1. Bu sistem sağlıklı bir buzağı yetiştiriciliği sağlar;


a.Buzağı, açık havada olduğundan devamlı temiz hava ve güneşlenme imkanına sahiptir. Bu nedenle de buzağılar en sık görülen Septisemi Pnomoni gibi bakteriyel hastalıklara karşı mukavim olurlar. Bu hastalıklara neden olan mikroorganizmaların güneş altında ve düşük ısı ile düşük rutubet ortamlarında yaşama şansı zayıftır.


b.Buzağılar rutubetsiz ve ahır içindeki gibi amonyaksız bir ortamda ve devamlı güneşlenme imkanına sahip olduklarından halk arasında kellik denilen mantari deri hastalıklarına ve göz hastalıklarına yakalanma şansı çok azdır. Ayrıca bu sistemde D vitamin sentezi olabilmesi için güneş ışınları ile buzağının derisinin direkt teması mümkün olabilmektedir, bu da vücut için çok önemli olan kalsiyum ve fosfor metabolizmasını olumlu yönde etkilemektedir.


c.Bu sistemde buzağı kulübeleri seyyar ve taşınabilir olduklarından hastalık etmenine sahip mikroorganizmaların olduğu ortamlardan başka tarafa kolaylıkla taşınarak uzaklaştırılabilirler ve eski yerleri de kolaylıkla dezenfekte edilebilir.


d.Bu sistemde yetişen buzağılar bölgenin iklim şartlarına adapte olduklarından yetişkinlik dönemleri dahil hastalıklara karşı daha mukavim olurlar.


2. Bakım kolaylığı ve ekonomik fayda sağlar;


a.Buzağıların ferdi kulübelerde her türlü kontrolü çok kolaydır.

b.Buzağılar suni emzilidiklerinden ve grup halinde olmadıklarından birbirlerini emmek gibi kötü alışkanlıklar edinmezler. Aksi halde bu kötü alışkanlık inek olduklarında da devam etmekte ve sürü idaresini zorlaştırarak süt kaybı ve dolayısıyla ekonomik kayıplara neden olmaktadır. Böylece bu mahzur da ortadan kalkmaktadır.

c.Bu sistemde işçilik masrafı düşüktür. Bakıcı sadece süt içirme ve yemleme işlerini yapar; kapalı sistemlerdeki gibi temizlik işi yoğun değildir. Çünkü buzağı bölmeleri her gün temizlenmez, idrar alta süzüldüğünden sadece üste gerektiği kadar altlık ilavesi yapılır.

d.Bu sistem, buzağı yetiştirme için yapılan bina masrafını ortadan kaldırmakta ve çok ekonomik olmaktadır. Ferdi buzağı kulübeleri -30 °C'ye kadar düşük ısılarda bile çok başarılı bir şekilde kullanılmaktadır.

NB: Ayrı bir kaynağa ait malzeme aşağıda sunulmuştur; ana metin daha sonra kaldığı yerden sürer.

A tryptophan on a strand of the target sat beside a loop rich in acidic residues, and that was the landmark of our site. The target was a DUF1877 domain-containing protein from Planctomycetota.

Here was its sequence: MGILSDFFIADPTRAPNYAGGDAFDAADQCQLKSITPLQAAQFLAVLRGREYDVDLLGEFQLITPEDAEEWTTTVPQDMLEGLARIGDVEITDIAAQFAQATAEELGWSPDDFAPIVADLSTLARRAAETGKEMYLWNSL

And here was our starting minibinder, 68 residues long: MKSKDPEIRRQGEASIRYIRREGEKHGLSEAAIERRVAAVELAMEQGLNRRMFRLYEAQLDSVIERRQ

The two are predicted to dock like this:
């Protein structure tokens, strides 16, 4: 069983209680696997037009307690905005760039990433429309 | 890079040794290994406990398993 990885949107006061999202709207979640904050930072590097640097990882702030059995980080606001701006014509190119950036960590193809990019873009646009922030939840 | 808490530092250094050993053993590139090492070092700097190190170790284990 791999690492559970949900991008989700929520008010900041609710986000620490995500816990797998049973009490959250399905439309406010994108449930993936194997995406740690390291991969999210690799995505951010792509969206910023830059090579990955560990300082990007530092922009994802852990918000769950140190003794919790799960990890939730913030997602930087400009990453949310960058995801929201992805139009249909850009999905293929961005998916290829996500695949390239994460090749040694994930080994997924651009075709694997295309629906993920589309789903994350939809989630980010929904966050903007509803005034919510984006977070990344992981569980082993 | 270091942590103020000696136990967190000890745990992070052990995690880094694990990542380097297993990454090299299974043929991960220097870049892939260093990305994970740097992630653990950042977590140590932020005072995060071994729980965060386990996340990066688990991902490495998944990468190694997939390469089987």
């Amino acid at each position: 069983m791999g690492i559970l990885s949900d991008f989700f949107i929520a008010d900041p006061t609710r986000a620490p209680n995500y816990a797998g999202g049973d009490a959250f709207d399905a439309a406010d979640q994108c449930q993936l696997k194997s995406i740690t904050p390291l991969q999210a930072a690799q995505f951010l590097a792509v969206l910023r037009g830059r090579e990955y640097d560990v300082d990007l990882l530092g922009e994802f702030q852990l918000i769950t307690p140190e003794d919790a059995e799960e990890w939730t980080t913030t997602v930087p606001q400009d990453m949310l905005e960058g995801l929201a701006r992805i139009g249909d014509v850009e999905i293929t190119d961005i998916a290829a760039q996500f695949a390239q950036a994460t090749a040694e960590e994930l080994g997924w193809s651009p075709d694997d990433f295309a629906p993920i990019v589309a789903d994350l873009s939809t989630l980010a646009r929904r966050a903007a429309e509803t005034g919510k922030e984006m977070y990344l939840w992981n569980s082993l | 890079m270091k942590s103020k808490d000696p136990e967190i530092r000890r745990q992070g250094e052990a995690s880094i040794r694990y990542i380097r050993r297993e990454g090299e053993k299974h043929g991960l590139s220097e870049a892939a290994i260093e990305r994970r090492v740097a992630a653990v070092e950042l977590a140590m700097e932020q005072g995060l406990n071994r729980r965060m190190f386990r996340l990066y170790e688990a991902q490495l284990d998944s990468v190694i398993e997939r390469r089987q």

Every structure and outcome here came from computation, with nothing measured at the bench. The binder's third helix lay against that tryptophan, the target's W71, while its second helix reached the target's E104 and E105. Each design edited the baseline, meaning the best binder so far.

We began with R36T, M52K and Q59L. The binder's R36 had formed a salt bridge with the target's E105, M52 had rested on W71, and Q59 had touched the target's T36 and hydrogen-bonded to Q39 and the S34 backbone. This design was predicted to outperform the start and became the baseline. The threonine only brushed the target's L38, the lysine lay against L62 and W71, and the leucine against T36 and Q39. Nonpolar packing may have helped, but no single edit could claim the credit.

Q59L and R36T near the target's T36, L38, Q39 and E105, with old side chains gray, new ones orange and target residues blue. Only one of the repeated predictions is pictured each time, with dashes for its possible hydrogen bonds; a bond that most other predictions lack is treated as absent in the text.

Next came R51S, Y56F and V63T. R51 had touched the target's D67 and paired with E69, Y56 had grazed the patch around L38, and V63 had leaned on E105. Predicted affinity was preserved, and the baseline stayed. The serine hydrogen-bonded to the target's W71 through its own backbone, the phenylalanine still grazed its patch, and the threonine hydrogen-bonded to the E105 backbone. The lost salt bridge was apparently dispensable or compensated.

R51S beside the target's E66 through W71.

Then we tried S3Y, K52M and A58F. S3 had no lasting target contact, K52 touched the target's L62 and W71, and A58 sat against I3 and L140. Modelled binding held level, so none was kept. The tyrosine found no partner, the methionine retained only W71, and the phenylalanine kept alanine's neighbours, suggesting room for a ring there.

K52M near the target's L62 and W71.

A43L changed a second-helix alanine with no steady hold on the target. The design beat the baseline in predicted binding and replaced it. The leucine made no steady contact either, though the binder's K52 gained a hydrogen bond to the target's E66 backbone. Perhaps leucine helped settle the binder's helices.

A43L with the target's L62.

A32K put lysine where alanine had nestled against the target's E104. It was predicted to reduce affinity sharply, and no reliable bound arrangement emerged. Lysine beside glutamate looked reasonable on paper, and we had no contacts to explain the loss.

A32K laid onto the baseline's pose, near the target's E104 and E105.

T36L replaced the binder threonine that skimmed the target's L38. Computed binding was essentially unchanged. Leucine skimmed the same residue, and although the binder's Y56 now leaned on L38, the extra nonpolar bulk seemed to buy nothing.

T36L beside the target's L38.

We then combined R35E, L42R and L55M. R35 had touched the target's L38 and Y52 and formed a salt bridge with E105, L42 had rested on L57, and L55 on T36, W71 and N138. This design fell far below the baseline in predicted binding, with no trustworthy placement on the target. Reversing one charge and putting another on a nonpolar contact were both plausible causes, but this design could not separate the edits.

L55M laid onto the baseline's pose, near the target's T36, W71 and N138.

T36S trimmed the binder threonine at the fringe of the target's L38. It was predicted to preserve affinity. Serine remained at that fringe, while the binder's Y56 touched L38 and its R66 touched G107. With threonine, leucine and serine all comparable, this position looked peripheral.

Yukarıda bazı avantajları belirtilen bu sistem bizi şu neticeye de götürmektedir.Günlük buzağıları bile her türlü iklim koşullarında açıkta başarı ile yetiştirebildiğimize göre, yetişkin sığırlarımız için barınakları betonarme yaparak ve çok büyük paralar harcayarak yapmamıza gerek yoktur. 


Türkiye şartlarında sundurma şeklinde belki bir veya iki tarafı hakim rüzgarlara kapalı olacak şekilde açık ahırlarda her türlü süt ve besi sığırcılığı başarıyla yapılabilir.